▼
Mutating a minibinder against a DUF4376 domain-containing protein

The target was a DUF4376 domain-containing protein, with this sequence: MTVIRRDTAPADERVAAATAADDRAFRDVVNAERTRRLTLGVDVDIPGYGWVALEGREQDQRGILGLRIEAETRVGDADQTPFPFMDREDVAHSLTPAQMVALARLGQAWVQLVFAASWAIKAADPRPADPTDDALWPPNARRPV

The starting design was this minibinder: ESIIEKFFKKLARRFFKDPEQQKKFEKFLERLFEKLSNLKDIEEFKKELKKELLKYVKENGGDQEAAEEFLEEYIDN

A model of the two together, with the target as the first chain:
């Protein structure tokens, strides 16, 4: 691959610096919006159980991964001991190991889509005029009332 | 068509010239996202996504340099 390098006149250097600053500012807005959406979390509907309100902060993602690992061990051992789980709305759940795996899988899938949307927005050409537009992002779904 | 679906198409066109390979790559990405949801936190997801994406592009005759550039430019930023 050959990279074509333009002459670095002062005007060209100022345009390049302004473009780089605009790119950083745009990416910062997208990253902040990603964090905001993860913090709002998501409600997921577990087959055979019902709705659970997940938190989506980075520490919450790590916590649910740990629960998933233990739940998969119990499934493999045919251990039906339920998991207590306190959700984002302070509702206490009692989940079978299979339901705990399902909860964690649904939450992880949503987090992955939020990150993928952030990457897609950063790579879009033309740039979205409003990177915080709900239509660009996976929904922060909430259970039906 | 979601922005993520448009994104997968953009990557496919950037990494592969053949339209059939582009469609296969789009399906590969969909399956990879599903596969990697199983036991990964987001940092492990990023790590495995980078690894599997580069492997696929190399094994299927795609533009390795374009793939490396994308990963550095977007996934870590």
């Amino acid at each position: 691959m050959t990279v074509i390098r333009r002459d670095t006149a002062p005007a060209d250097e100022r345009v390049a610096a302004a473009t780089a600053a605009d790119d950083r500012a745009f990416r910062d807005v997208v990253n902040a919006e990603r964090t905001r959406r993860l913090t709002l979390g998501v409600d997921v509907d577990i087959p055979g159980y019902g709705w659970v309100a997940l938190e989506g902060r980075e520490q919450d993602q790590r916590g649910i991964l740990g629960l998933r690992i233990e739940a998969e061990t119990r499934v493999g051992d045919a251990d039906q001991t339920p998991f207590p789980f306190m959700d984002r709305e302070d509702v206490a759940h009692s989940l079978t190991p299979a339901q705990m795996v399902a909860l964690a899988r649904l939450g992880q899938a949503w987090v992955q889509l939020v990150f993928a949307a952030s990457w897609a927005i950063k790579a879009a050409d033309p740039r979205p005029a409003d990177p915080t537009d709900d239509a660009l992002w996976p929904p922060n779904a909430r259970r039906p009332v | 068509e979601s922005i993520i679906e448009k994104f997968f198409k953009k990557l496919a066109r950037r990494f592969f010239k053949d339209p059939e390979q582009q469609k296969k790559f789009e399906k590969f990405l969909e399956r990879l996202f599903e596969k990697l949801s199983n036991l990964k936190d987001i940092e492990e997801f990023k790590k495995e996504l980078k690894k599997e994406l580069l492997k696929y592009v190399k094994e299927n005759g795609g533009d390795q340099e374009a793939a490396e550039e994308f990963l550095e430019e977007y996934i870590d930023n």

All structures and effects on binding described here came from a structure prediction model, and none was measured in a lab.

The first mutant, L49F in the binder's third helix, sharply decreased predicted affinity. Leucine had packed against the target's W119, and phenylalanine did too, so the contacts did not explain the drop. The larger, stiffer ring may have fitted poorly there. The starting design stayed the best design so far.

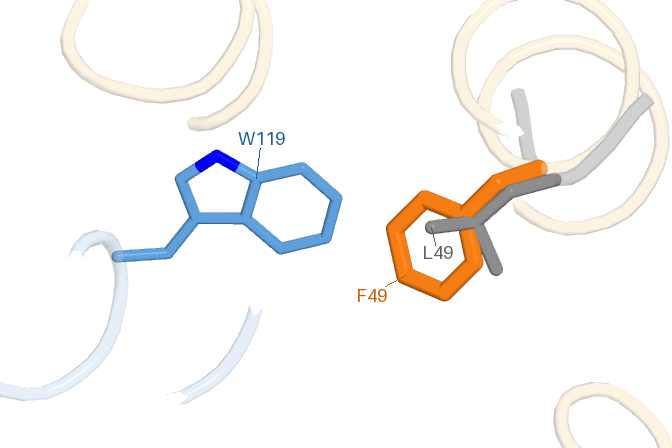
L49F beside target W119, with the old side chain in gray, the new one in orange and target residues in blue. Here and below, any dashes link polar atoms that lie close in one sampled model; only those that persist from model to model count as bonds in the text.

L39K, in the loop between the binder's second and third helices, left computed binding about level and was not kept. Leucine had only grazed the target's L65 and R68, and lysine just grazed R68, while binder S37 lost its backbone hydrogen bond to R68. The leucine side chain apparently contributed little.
▲
▼
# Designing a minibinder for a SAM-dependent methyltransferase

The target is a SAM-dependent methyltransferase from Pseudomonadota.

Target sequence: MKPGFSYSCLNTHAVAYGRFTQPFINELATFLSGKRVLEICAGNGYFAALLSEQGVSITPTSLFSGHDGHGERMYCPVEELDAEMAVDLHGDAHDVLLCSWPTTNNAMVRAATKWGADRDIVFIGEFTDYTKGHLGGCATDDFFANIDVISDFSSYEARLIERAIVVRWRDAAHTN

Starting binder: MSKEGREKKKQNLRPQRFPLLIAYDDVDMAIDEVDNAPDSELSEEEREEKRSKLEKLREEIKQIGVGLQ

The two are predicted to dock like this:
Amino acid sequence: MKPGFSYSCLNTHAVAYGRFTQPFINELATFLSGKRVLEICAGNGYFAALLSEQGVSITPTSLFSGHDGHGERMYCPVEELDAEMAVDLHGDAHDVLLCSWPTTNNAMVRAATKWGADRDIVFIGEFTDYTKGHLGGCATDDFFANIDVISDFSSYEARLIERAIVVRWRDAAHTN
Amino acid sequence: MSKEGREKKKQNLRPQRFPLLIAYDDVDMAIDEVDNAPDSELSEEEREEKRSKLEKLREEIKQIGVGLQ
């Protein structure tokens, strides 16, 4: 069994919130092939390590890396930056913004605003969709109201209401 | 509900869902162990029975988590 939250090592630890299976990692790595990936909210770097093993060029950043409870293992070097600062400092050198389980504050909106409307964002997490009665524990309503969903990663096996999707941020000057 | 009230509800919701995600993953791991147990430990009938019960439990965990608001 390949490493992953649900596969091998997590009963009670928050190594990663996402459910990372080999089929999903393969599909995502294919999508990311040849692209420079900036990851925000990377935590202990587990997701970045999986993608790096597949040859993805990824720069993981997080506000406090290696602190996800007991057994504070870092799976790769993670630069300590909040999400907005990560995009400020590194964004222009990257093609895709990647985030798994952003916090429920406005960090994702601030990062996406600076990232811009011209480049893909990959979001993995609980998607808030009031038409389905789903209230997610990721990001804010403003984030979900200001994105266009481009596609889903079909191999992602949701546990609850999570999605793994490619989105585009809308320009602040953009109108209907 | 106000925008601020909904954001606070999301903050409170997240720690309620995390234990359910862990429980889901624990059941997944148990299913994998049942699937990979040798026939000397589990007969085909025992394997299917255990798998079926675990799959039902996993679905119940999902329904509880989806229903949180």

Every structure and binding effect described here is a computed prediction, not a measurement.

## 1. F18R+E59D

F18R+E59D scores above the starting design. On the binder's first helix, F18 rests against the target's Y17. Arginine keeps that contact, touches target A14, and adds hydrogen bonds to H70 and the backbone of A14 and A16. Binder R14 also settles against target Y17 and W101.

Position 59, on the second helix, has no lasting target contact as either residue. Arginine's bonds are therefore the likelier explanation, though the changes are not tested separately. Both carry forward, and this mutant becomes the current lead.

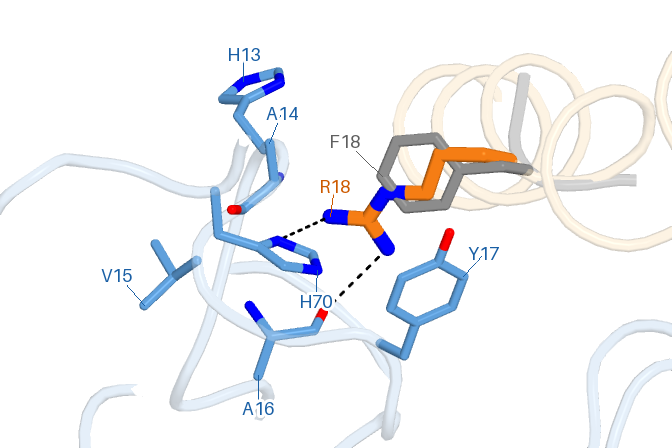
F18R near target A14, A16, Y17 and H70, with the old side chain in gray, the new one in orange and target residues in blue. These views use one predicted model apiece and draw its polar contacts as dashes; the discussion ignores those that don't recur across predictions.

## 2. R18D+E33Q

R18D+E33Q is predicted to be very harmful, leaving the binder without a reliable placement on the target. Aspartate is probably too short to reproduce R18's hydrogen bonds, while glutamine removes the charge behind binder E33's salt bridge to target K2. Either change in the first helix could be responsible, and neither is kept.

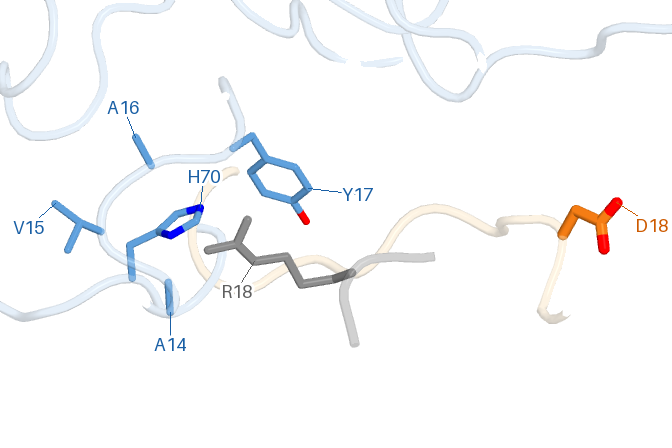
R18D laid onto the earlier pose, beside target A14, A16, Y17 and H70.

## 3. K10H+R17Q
▲
## PROBLEM TO WORK ON
A single number is expected: the count of lines in the entries that carry the string "described".

## RESULT FOR THIS TASK
2